What this book covers
Chapter 1, Cassandra’s Approach to High Availability, is an introduction to concepts related to system availability and the problems that have been encountered historically when trying to make data stores highly available. The chapter outlines Cassandra’s solutions to these problems.
Chapter 2, Data Distribution, outlines the core mechanisms that underlie Cassandra’s distributed hash table model, including consistent hashing and partitioner implementations.
Chapter 3, Replication, offers an in-depth look at the data replication architecture used in Cassandra, with a focus on the relationship between consistency levels and replication factor.
Chapter 4, Data Centers, provides you with a thorough understanding of Cassandra’s robust data center replication capabilities, including deployment on EC2 and building separate clusters for analysis using Hadoop or Spark.

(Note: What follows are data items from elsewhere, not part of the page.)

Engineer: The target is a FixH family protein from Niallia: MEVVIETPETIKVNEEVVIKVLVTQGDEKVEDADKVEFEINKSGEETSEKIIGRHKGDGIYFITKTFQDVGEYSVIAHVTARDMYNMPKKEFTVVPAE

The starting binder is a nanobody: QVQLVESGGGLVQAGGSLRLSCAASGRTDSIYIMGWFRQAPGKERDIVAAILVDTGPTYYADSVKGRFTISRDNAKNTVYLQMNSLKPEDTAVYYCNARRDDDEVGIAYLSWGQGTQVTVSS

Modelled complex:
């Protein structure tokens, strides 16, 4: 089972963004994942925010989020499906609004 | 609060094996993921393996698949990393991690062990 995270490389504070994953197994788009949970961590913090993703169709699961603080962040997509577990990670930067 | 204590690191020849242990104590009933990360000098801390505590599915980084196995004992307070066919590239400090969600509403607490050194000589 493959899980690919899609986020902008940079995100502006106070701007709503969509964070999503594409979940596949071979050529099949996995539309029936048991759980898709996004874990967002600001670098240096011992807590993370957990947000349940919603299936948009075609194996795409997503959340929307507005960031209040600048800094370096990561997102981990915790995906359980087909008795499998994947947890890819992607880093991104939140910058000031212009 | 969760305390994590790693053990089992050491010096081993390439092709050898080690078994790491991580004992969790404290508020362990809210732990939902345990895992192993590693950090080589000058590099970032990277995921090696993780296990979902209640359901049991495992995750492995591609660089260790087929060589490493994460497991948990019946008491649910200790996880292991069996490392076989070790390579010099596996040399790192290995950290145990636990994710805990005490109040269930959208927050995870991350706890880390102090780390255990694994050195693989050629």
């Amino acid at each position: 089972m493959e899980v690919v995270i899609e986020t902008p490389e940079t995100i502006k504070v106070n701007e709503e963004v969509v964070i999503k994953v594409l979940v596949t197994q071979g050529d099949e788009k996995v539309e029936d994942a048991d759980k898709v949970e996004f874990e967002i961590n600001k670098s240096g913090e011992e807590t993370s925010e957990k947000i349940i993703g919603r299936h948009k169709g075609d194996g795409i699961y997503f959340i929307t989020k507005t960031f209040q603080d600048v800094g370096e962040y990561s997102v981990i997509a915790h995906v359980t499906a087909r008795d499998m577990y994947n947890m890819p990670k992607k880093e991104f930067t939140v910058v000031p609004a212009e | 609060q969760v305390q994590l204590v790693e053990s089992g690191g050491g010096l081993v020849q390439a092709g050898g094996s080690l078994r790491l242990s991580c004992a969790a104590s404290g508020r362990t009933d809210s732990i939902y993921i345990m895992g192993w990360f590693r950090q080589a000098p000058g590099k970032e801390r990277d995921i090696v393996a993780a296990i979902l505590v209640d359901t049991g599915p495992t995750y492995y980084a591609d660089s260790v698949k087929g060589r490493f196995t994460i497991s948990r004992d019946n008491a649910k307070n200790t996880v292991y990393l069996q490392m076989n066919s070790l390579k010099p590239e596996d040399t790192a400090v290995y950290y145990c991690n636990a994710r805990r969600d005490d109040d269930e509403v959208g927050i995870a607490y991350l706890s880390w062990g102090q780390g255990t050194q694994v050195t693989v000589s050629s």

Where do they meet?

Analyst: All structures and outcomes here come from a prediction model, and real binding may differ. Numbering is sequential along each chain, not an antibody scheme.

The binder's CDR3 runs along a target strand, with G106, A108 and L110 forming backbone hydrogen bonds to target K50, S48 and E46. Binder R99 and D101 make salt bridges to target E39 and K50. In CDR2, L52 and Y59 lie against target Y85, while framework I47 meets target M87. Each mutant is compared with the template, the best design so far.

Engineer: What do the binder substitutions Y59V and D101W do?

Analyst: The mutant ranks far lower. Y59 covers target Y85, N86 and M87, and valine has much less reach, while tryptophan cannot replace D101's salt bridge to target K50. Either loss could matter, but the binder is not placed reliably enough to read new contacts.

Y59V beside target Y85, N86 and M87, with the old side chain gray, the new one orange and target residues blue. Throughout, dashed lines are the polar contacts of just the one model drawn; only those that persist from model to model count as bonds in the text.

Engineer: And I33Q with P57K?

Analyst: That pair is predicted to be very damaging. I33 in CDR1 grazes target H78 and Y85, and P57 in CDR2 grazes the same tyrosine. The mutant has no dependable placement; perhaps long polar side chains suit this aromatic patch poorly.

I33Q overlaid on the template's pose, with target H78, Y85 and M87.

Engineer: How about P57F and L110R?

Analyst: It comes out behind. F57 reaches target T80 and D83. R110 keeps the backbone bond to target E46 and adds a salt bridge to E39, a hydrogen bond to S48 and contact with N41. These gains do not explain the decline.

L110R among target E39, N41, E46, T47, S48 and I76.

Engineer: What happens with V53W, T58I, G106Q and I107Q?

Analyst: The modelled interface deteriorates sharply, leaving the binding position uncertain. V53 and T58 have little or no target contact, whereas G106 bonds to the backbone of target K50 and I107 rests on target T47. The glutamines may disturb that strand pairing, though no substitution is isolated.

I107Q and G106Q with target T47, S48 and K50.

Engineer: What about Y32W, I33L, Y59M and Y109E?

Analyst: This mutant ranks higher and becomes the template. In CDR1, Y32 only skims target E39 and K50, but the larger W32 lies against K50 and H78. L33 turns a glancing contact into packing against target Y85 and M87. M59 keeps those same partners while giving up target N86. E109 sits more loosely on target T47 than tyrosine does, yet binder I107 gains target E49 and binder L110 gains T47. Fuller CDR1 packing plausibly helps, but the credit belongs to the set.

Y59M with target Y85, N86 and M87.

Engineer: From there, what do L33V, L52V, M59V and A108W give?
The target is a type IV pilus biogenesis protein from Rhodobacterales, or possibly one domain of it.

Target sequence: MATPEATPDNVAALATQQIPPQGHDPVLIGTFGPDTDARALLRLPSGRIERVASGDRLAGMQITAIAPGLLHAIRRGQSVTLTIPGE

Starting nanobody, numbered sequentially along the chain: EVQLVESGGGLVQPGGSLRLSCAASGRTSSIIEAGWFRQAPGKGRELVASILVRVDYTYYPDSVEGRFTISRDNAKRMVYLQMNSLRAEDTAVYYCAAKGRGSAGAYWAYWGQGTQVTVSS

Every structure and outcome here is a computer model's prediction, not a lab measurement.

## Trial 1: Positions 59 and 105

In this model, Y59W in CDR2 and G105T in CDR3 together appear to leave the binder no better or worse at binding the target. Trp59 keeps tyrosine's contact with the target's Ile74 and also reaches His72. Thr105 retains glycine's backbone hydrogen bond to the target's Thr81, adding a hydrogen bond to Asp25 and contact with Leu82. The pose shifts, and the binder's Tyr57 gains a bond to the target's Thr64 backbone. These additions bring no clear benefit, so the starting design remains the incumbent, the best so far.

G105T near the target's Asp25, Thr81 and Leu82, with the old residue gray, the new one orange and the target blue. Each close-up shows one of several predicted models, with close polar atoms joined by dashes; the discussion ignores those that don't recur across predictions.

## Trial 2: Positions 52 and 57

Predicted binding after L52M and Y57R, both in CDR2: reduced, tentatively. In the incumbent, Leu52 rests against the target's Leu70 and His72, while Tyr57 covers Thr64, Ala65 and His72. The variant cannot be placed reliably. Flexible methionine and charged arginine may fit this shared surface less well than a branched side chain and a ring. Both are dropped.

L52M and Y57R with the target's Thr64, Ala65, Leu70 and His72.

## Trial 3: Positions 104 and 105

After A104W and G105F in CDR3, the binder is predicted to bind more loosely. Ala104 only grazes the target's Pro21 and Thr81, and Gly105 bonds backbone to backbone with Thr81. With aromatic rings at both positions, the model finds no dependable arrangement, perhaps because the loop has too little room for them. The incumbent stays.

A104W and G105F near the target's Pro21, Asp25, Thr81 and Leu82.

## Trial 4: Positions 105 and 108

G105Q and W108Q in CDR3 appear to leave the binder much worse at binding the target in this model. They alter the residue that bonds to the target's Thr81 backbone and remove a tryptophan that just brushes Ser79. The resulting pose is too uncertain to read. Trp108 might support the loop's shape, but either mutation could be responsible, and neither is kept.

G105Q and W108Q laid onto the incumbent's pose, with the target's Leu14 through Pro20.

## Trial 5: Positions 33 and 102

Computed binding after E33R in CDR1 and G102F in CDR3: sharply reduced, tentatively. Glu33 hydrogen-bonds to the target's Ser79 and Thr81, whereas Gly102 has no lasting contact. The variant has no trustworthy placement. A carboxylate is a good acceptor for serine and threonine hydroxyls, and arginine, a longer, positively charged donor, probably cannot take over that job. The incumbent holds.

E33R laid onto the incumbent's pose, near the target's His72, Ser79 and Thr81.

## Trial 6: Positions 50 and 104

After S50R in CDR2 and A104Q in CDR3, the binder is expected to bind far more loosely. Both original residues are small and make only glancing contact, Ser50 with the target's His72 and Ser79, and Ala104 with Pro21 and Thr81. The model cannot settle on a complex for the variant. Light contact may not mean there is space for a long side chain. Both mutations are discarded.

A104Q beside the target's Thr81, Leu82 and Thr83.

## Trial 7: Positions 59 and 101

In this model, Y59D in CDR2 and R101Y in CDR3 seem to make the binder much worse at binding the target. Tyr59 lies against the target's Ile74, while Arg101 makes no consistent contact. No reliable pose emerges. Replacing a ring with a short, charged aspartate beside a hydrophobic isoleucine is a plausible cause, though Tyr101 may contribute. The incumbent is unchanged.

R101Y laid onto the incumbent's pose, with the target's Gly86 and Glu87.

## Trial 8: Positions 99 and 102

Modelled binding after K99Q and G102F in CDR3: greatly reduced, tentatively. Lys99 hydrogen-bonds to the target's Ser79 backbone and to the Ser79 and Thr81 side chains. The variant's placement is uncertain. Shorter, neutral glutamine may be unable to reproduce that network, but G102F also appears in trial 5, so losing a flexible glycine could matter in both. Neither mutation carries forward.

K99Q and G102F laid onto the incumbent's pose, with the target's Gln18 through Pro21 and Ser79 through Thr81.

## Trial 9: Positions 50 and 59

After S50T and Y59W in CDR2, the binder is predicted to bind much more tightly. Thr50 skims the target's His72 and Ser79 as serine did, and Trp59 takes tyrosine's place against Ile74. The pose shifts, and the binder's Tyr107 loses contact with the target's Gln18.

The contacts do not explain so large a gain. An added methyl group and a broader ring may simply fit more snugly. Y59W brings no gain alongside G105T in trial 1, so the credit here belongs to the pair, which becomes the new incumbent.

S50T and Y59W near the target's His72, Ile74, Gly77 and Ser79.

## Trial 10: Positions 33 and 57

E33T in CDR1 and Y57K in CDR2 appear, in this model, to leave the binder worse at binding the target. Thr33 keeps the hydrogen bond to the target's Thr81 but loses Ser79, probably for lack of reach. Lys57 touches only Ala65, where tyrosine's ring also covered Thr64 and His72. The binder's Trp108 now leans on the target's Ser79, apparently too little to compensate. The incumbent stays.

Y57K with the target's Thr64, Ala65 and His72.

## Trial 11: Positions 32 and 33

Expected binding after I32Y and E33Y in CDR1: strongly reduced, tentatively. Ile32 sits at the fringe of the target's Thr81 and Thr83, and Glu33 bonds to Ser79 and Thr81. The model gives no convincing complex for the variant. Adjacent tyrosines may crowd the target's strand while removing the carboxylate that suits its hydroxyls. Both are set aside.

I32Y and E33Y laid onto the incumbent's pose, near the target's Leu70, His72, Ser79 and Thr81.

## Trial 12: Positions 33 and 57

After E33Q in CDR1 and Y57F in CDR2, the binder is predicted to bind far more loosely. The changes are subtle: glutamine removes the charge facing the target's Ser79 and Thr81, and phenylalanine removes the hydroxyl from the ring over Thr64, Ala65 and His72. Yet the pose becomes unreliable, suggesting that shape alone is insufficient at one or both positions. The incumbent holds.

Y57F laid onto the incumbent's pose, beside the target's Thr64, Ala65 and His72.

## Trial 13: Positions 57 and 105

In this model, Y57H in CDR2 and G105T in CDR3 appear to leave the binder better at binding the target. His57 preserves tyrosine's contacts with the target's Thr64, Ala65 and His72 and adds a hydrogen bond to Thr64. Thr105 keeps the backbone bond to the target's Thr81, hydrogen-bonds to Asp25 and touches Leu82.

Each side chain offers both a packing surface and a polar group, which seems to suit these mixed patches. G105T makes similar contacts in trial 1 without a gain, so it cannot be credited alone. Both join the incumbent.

Chapter 5, Scaling Out, is a discussion of the tools, processes, and general guidance needed to properly increase the size of your cluster.
Chapter 6, High Availability Features in the Native Java Client, covers the new native Java driver and its availability-related features. We’ll discuss node discovery, cluster-aware load balancing, automatic failover, and other important concepts.
Chapter 7, Modeling for Availability, discusses the important concepts readers need to understand when modeling highly available data in Cassandra. CQL, keys, wide rows, and denormalization are among the topics that will be covered.
Chapter 8, Anti-Patterns, complements the data modeling chapter by presenting a set of common anti-patterns that proliferate among inexperienced Cassandra developers. Some patterns include queues, joins, high delete volumes, and high-cardinality secondary indexes, among others.
Chapter 9, Failing Gracefully, helps you understand how to deal with the various failure cases, as failure in a large distributed system is inevitable. We’ll examine a number of possible failure scenarios, how to detect them, and how to resolve them.